We’ve always been told the 401(k) is the most precious savings gift we’ll ever receive. I couldn’t agree more, but what happens if you aren’t sure how to properly manage it yourself? That precious 401k can tarnish pretty quickly and become a source of constant stress and anxiety.
There are many gauges to monitor when managing a 401(k) account that can be confusing for those that aren’t financially well-versed. Following are some ways you can better manage your 401k in order to optimize returns:
1. Set Realistic Expectations
Just as you wouldn’t expect the casual pick-up basketball player to go one-on-one with an NBA star, you shouldn’t have the same hopes your conservatively invested 401k will perform as well as a more aggressive portfolio. In other words, you can’t expect to take a low risk and realize a high return.
It’s unrealistic to hold an allocation that is, for example, 40 percent bonds and 60 percent stocks to the same standard of the S&P 500 or Dow index. It would be like comparing apples to oranges as both of the latter entities are comprised of 100 percent stocks.
With your 401(k), you’re taking a more conservative approach by adding 40 percent bonds in order to take the volatility out of the portfolio so its not so erratic.
Also, use relevant benchmarks when assessing the performance of your mutual funds and avoid taking a “what have you done for me lately” approach. Extend some grace for quality mutual funds if there are a couple years of subpar performance before you do anything drastic. Over a hundred years of history reveal average returns that exceed those of just about every other investment vehicle out there.
There’s no reason to expect returns every year like we saw in 2013, when the S&P 500 posted its largest annual jump in 16 years and the Dow its biggest gain in 18. Growth like that is not sustainable long-term, nor necessary for you to achieve your financial goals.
2. Do Your Research
When you review your 401(k) funds, focus on the composition of the mutual fund. Which individual stocks/bonds are currently held in the mutual fund, and how do you feel about those individual stocks/bonds moving forward? Other key metrics to consider are the fund manager’s tenure, the amount of turnover in the portfolio and the beta (risk) of the portfolio.
Also, most people gravitate toward the past performance of the mutual funds as their deciding factor, but remember…. “Past performance is not indicative of future performance.” Just because a mutual fund is in favor this year or has done well in the past doesn’t mean it’s going to continue to do so. On the flip side, just because it’s done poorly in the past doesn’t mean its going to do poorly in the future.
Research your 401(k) with an eye toward the future. Which mutual funds are positioned to do well in the upcoming or current economic environment?
Understand what funds you own and why you own them. If you have a financial advisor, use him or her as a resource to help you assess whether your portfolio is still working for your current situation.
Finally, staying abreast of your 401k terrain is especially important in case your company changes the makeup of your plan. If your plan’s sponsor adds or deletes options, you need to be prepared to alter both your 401k plan and taxable accounts.
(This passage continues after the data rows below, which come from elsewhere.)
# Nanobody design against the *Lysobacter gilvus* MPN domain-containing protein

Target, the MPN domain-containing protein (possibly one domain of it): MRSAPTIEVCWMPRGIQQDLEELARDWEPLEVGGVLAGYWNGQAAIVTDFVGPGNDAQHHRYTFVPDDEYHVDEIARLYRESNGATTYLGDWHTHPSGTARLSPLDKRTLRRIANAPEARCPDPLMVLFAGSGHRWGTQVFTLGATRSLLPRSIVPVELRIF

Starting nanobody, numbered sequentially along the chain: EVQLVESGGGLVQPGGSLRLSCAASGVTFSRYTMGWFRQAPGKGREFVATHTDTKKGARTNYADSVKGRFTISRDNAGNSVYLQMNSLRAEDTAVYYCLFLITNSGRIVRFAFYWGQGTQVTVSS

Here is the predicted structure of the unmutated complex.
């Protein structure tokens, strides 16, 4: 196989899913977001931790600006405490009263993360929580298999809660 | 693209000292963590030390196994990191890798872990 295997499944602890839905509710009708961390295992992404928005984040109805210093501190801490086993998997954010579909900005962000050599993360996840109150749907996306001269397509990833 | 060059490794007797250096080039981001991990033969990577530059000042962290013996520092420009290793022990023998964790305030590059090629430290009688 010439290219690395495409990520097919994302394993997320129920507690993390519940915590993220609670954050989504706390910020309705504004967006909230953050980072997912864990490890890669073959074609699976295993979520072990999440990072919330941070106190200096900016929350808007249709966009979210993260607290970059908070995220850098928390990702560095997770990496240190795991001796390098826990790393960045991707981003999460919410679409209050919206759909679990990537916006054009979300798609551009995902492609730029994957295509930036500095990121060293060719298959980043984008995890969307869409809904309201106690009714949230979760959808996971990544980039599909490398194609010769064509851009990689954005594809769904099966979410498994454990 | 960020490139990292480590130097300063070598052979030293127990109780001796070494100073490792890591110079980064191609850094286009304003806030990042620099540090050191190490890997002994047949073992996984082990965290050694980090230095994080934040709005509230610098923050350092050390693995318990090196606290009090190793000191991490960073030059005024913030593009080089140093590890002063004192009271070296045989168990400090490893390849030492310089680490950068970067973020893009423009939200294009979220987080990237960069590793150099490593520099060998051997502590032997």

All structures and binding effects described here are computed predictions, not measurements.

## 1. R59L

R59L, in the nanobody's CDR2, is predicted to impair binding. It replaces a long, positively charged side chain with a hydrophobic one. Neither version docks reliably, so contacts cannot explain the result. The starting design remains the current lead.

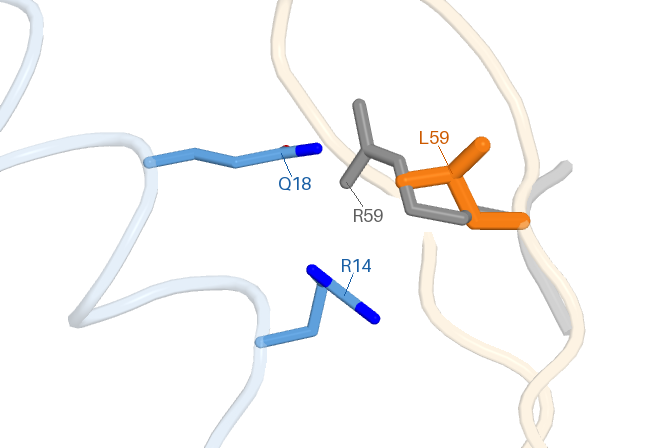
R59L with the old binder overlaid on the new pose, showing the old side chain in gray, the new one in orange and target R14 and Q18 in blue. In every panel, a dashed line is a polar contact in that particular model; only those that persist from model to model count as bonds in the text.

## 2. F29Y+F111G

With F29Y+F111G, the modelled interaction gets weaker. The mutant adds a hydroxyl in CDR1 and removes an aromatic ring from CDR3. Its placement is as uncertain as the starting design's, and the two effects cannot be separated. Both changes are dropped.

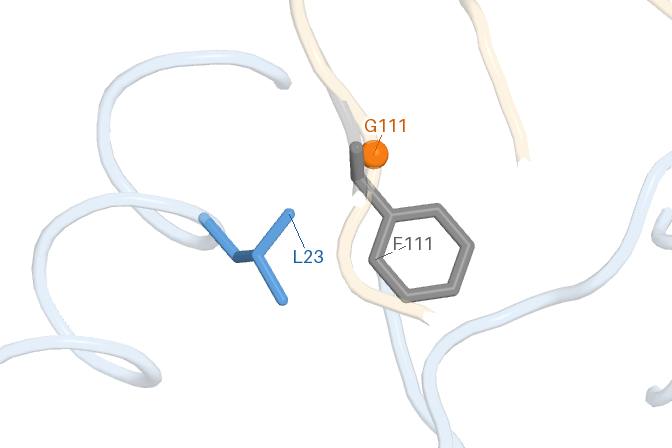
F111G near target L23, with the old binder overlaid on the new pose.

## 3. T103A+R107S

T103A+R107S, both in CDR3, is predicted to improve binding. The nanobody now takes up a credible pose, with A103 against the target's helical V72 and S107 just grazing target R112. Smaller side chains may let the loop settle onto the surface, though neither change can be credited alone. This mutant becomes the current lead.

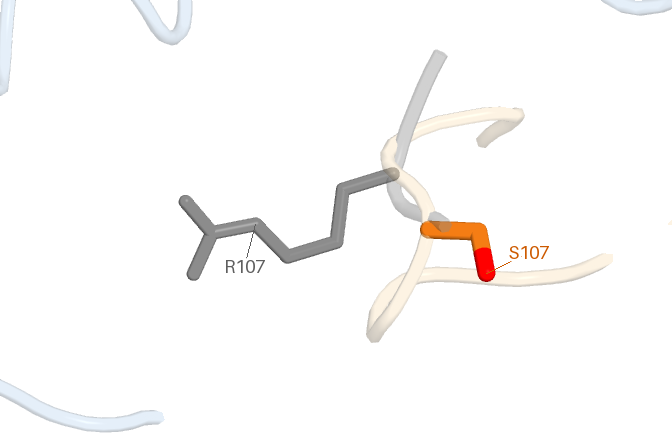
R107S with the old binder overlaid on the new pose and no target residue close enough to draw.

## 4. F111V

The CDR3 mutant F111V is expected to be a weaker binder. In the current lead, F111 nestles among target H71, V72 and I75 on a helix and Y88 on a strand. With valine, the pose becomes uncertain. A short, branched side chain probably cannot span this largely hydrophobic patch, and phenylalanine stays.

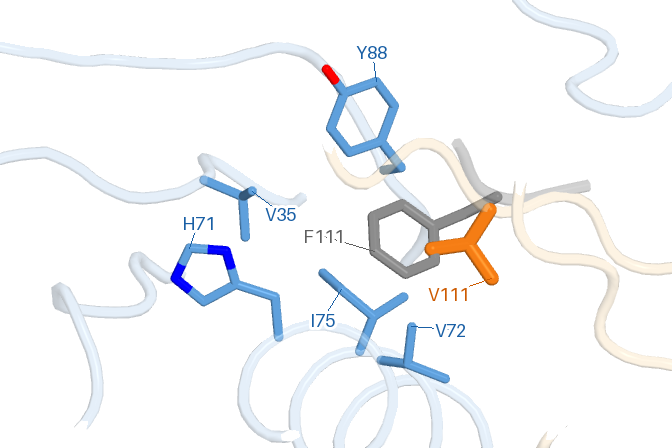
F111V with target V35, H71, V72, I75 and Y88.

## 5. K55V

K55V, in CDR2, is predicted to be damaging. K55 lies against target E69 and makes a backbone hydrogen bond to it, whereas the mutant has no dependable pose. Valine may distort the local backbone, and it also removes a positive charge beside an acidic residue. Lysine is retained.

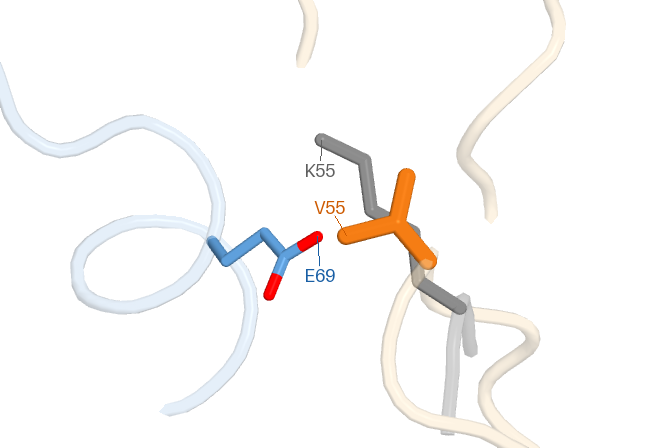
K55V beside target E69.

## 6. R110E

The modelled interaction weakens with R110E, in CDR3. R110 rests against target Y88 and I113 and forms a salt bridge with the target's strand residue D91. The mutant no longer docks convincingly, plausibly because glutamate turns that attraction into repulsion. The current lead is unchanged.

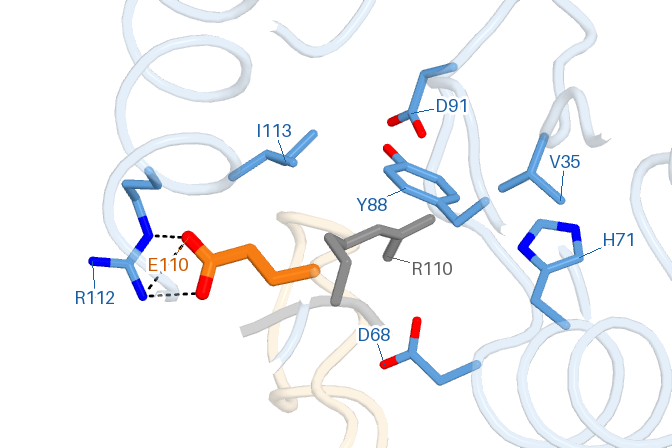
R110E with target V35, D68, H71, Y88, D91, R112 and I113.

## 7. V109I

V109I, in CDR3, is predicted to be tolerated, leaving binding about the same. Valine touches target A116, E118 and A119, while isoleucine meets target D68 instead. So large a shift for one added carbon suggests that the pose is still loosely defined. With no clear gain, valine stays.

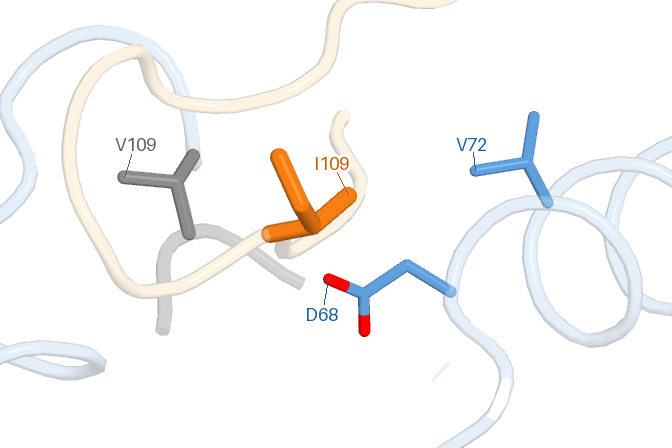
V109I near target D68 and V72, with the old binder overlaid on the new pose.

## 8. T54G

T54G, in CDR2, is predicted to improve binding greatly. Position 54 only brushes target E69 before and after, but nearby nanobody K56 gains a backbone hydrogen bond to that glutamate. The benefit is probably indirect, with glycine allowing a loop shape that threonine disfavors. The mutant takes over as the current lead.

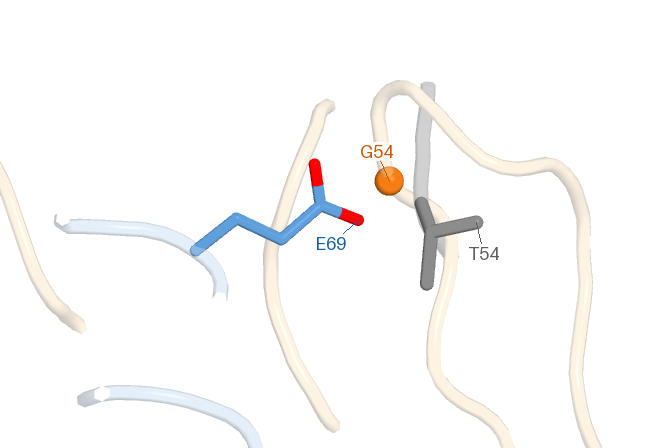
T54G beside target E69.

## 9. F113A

3. Resist the Urge to Tinker
Even though your account is protected from taxes, you should still avoid moving money around every time there’s a fluctuation in a stock.
Try not to be overly alarmed by economic news headlines. Instead, focus on ensuring you have an allocation that’s appropriate for your time horizon. If you get a tip from someone, before you put it into action, make sure you have a time horizon that matches the tip. Another person may be more risk tolerant than you or have more time to recover from the volatility that comes with their particular strategy.
Instead of frequently making changes to your funds, do some research on how to rebalance your original 401K mix periodically. Your portfolio’s risk/reward profile won’t be altered much, but its a way to keep your funds in check.